Work instructions
Copy every line below where the string "measured" is found.

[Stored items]
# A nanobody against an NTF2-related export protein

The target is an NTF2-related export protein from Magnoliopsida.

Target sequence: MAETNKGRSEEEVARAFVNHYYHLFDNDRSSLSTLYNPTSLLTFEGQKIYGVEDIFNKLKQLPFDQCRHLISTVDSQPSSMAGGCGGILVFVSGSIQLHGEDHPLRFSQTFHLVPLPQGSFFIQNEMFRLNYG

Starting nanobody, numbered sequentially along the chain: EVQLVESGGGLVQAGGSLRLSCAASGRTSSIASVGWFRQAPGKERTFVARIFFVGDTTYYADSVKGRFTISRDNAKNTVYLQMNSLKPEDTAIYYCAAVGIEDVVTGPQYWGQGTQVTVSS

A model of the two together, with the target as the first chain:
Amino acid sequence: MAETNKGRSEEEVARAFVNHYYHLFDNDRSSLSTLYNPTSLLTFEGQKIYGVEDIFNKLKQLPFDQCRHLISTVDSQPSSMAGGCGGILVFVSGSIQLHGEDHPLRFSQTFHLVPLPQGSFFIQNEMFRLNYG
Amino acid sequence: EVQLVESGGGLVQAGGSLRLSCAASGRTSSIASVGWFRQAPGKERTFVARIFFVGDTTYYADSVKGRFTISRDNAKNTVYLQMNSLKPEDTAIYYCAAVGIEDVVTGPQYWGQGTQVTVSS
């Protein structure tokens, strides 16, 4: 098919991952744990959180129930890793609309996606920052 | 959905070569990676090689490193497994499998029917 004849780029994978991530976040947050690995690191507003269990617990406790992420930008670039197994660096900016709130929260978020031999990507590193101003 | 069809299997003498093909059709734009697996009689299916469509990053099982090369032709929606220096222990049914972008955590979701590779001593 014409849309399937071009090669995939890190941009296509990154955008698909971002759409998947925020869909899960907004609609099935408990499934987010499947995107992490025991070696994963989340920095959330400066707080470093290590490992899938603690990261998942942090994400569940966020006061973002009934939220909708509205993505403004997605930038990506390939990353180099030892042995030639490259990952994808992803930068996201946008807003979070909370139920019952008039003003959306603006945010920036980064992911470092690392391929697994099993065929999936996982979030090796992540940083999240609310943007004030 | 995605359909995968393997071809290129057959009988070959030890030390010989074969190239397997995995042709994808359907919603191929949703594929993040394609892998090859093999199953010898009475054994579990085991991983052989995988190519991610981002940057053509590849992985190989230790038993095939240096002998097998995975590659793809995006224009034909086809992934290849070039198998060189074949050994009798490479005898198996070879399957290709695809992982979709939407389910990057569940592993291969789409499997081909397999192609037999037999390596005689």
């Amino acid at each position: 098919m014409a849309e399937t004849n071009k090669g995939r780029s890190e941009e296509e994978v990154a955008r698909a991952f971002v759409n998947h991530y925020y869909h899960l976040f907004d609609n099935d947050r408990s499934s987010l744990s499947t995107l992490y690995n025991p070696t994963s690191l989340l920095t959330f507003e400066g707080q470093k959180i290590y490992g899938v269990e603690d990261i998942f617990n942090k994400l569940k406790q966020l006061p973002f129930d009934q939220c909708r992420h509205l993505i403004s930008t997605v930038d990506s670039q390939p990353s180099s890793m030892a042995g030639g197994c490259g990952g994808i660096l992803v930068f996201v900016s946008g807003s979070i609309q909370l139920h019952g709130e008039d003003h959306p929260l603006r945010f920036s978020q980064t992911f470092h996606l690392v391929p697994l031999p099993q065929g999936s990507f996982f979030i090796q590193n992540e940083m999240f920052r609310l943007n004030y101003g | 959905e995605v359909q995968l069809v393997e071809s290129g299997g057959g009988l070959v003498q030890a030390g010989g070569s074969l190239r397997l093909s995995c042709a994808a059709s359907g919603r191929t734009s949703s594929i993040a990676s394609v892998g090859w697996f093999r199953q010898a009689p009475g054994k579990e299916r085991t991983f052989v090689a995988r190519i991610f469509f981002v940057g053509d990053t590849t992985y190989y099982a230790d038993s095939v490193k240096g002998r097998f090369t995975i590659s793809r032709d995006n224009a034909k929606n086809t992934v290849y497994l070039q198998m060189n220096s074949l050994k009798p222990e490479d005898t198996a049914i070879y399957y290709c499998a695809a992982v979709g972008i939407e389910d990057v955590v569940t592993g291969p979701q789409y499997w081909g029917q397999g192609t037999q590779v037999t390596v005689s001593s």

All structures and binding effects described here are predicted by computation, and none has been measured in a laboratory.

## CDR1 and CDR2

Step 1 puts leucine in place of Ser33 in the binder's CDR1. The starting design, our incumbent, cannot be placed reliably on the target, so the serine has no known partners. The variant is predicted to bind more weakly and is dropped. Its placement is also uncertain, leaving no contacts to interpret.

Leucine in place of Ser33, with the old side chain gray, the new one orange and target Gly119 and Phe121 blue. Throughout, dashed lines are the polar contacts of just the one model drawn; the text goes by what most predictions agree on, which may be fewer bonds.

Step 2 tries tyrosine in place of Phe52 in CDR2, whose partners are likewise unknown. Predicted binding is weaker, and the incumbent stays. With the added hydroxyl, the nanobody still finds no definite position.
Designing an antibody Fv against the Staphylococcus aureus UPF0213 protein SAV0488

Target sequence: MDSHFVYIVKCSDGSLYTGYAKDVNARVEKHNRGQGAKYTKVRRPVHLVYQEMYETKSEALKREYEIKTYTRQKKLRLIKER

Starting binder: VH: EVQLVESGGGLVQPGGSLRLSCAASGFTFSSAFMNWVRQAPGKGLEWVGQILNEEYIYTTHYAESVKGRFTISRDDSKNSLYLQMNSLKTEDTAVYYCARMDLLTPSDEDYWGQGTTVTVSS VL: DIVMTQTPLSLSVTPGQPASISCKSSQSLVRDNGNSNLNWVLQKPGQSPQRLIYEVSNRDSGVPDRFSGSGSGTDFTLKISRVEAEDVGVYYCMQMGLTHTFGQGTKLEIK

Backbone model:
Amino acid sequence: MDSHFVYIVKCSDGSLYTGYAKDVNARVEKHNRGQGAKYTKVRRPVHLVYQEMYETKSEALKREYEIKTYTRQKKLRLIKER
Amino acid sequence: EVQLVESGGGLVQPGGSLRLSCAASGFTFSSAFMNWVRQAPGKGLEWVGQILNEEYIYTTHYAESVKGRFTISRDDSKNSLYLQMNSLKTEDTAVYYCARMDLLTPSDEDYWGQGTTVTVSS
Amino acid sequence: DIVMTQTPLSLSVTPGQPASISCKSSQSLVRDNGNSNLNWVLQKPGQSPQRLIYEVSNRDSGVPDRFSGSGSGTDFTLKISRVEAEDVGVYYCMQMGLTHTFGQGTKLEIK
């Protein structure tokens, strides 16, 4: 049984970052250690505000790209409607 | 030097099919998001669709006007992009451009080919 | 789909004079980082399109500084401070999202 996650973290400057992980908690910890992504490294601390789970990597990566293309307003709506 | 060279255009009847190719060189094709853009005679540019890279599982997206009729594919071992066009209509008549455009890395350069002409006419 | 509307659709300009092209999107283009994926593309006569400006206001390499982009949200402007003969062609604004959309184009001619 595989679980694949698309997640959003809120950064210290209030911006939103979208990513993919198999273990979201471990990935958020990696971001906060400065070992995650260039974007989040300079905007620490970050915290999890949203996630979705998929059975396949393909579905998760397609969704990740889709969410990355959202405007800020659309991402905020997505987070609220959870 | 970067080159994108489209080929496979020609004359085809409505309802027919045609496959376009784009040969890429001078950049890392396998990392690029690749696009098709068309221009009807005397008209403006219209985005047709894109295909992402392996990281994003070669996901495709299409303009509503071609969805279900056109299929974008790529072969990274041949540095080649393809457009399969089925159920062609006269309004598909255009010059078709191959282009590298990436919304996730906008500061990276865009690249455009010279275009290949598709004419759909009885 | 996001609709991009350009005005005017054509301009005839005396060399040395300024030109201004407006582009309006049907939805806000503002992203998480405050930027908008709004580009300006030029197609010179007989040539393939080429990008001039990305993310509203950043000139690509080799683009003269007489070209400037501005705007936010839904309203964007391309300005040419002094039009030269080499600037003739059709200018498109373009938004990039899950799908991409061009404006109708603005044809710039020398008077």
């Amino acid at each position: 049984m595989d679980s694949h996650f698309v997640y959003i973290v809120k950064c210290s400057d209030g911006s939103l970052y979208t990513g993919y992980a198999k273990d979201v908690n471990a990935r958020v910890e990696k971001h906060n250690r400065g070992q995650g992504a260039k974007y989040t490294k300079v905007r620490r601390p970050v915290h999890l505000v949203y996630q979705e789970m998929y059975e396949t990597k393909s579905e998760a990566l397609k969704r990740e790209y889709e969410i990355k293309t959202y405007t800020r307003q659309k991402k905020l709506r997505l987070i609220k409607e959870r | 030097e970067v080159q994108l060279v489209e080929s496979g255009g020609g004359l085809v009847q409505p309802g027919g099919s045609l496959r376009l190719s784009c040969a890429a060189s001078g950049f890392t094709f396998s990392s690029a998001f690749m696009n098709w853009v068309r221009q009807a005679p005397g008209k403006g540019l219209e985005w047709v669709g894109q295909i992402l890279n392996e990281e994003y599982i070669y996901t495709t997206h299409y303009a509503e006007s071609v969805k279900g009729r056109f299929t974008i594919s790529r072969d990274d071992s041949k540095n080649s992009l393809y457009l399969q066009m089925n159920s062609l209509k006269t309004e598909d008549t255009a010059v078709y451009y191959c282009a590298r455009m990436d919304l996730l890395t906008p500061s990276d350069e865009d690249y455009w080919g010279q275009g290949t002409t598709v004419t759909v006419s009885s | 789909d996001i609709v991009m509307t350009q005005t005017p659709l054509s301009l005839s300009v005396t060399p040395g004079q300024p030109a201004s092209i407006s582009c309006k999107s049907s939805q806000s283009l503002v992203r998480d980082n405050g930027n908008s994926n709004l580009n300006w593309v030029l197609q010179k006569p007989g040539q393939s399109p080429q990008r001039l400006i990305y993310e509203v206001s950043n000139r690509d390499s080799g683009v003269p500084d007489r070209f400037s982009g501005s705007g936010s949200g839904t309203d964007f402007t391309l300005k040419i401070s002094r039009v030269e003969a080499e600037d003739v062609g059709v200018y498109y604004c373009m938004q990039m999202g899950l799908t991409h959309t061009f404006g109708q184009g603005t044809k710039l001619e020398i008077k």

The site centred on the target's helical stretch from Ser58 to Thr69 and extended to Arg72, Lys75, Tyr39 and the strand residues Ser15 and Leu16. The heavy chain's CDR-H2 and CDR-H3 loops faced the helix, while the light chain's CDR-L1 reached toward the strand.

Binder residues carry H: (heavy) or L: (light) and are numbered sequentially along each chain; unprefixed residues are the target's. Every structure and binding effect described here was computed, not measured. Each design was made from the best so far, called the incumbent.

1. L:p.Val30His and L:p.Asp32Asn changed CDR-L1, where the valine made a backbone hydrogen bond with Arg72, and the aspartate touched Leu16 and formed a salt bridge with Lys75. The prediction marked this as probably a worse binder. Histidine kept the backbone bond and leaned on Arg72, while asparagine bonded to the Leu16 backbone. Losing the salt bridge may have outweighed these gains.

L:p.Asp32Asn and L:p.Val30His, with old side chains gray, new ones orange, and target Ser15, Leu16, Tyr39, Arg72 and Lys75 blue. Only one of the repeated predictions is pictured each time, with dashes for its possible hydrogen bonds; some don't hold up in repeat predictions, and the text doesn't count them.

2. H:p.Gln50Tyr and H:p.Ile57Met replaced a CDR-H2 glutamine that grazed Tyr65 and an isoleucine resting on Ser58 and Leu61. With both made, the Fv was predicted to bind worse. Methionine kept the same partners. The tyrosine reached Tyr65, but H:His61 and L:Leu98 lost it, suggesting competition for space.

Expected answer
All structures and binding effects described here are predicted by computation, and none has been measured in a laboratory.
Binder residues carry H: (heavy) or L: (light) and are numbered sequentially along each chain; unprefixed residues are the target's. Every structure and binding effect described here was computed, not measured. Each design was made from the best so far, called the incumbent.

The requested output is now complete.